The power of OOAC is clear to see. This amazing technology offers a more relevant cross section of human physiology and pathophysiology, generating a far greater depth of information than any animal model could. But will this really replace animal testing in the near future? Whilst I can envisage next generation in vitro models like OOAC becoming increasingly implemented for much of preclinical testing, I believe that experimental animals will still be in use on some level for years to come. In any case, OOAC technology has the ability to replace much of the preclinical animal testing phases, and could save research organisations significant sums of money if adopted. To implement real change, policy makers and pharmaceutical executives around the globe need to be made more aware of this technology – and the value it could bring.

References

1. van Berlo, D. et al. The potential of multi-organ-on-chip models for assessment of drug disposition as alternative to animal testing. Current Opinion in Toxicology. 27, 8-17 (2021).
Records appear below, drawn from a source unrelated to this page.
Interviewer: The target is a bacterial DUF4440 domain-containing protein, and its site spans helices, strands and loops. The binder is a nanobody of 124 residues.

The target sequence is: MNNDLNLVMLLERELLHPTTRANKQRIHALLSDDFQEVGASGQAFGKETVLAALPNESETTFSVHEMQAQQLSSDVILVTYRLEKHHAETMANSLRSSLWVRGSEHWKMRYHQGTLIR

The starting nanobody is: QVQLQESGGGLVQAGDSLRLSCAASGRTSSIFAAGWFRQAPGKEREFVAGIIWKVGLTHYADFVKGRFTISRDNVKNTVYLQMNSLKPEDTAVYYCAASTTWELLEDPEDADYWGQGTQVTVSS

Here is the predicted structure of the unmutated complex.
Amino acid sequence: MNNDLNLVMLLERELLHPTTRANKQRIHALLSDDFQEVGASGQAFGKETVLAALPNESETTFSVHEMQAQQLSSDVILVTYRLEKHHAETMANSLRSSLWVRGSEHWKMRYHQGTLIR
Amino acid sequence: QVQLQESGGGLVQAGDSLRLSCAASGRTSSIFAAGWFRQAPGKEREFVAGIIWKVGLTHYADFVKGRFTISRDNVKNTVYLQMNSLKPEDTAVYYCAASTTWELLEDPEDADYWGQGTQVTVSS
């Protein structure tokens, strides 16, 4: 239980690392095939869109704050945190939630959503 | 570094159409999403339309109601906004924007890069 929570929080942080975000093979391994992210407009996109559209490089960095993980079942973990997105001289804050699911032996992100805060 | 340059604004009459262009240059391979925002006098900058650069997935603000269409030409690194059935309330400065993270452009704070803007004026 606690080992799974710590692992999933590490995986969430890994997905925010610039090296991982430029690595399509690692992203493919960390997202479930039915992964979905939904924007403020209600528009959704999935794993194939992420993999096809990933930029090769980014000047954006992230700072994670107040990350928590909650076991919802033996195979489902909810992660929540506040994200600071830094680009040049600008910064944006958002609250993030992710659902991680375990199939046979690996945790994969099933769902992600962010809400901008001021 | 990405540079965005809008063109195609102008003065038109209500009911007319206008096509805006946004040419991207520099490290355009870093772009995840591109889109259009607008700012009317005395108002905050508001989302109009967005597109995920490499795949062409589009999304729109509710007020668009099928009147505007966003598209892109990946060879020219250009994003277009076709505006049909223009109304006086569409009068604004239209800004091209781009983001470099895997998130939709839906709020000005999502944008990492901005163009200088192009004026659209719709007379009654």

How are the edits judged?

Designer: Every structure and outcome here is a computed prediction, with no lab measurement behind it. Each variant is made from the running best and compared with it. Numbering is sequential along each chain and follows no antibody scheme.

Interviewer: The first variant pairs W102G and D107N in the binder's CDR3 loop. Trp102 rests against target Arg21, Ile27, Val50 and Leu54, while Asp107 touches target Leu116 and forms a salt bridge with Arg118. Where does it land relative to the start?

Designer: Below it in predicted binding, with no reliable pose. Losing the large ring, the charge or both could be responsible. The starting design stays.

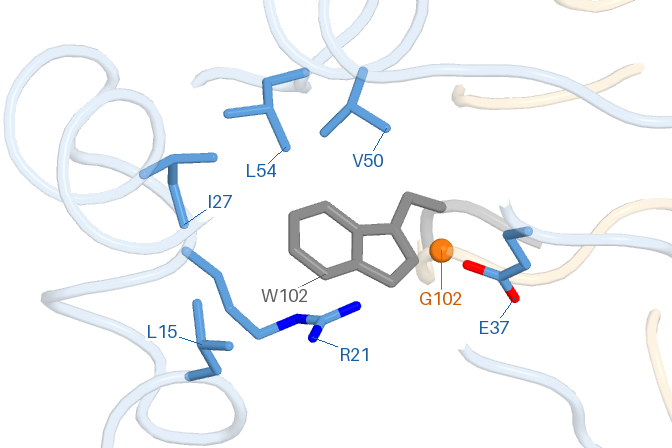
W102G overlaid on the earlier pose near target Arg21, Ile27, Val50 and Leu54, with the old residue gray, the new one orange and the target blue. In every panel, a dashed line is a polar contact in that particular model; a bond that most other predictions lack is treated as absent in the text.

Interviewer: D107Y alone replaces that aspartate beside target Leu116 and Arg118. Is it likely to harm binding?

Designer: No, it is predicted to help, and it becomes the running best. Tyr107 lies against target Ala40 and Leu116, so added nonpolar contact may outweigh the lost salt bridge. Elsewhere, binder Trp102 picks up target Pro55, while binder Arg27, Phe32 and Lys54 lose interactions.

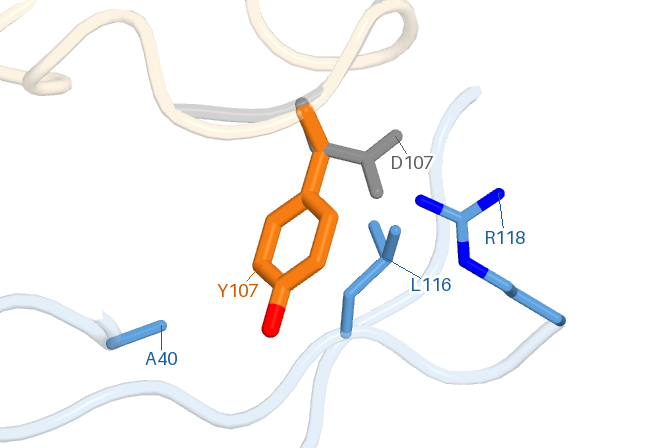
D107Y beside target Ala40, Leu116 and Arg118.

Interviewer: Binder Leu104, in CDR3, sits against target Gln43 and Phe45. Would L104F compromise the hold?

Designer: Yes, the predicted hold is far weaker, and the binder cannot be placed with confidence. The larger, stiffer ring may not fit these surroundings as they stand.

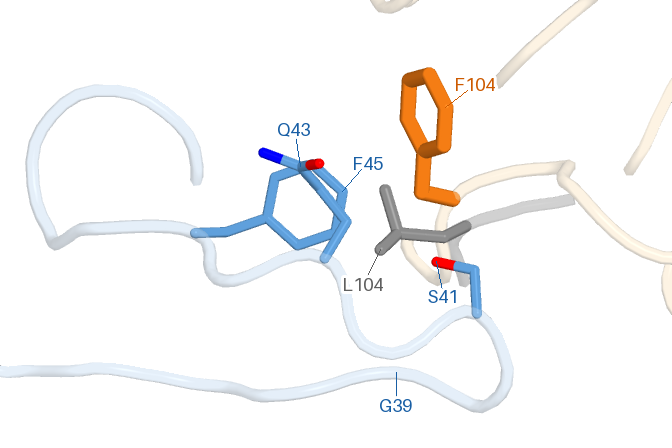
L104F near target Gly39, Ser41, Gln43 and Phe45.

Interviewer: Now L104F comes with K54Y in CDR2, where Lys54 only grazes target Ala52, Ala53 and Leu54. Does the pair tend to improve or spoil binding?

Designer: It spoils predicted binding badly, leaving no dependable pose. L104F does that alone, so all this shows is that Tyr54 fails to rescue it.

2. U.S. EPA to eliminate all mammal testing by 2035. Science. (2019). https://www.science.org/content/article/us-epa-eliminate-all-mammal-testing-2035
3. Top Ten Emerging Technologies. World Economic Forum. (2016). https://www.weforum.org/agenda/2016/06/top-10-emerging-technologies-2016/
4. Mittal, R. et al. Organ-on-chip models: Implications in drug discovery and clinical applications. Journal of cellular physiology. 234 8 8352–8380 (2019).
5. Boeri, L. et al. Advanced Organ-on-a-Chip Devices to Investigate Liver Multi-Organ Communication: Focus on Gut, Microbiota and Brain. Bioengineering 6 4 91 (2019).
6. Ma, C. et al. Organ-on-a-Chip: A New Paradigm for Drug Development. Trends in pharmacological sciences. 42 2 119–133. (2021)
7. Horejs, C. Organ chips, organoids and the animal testing conundrum. Nature Reviews Materials. 6 372–373. (2021).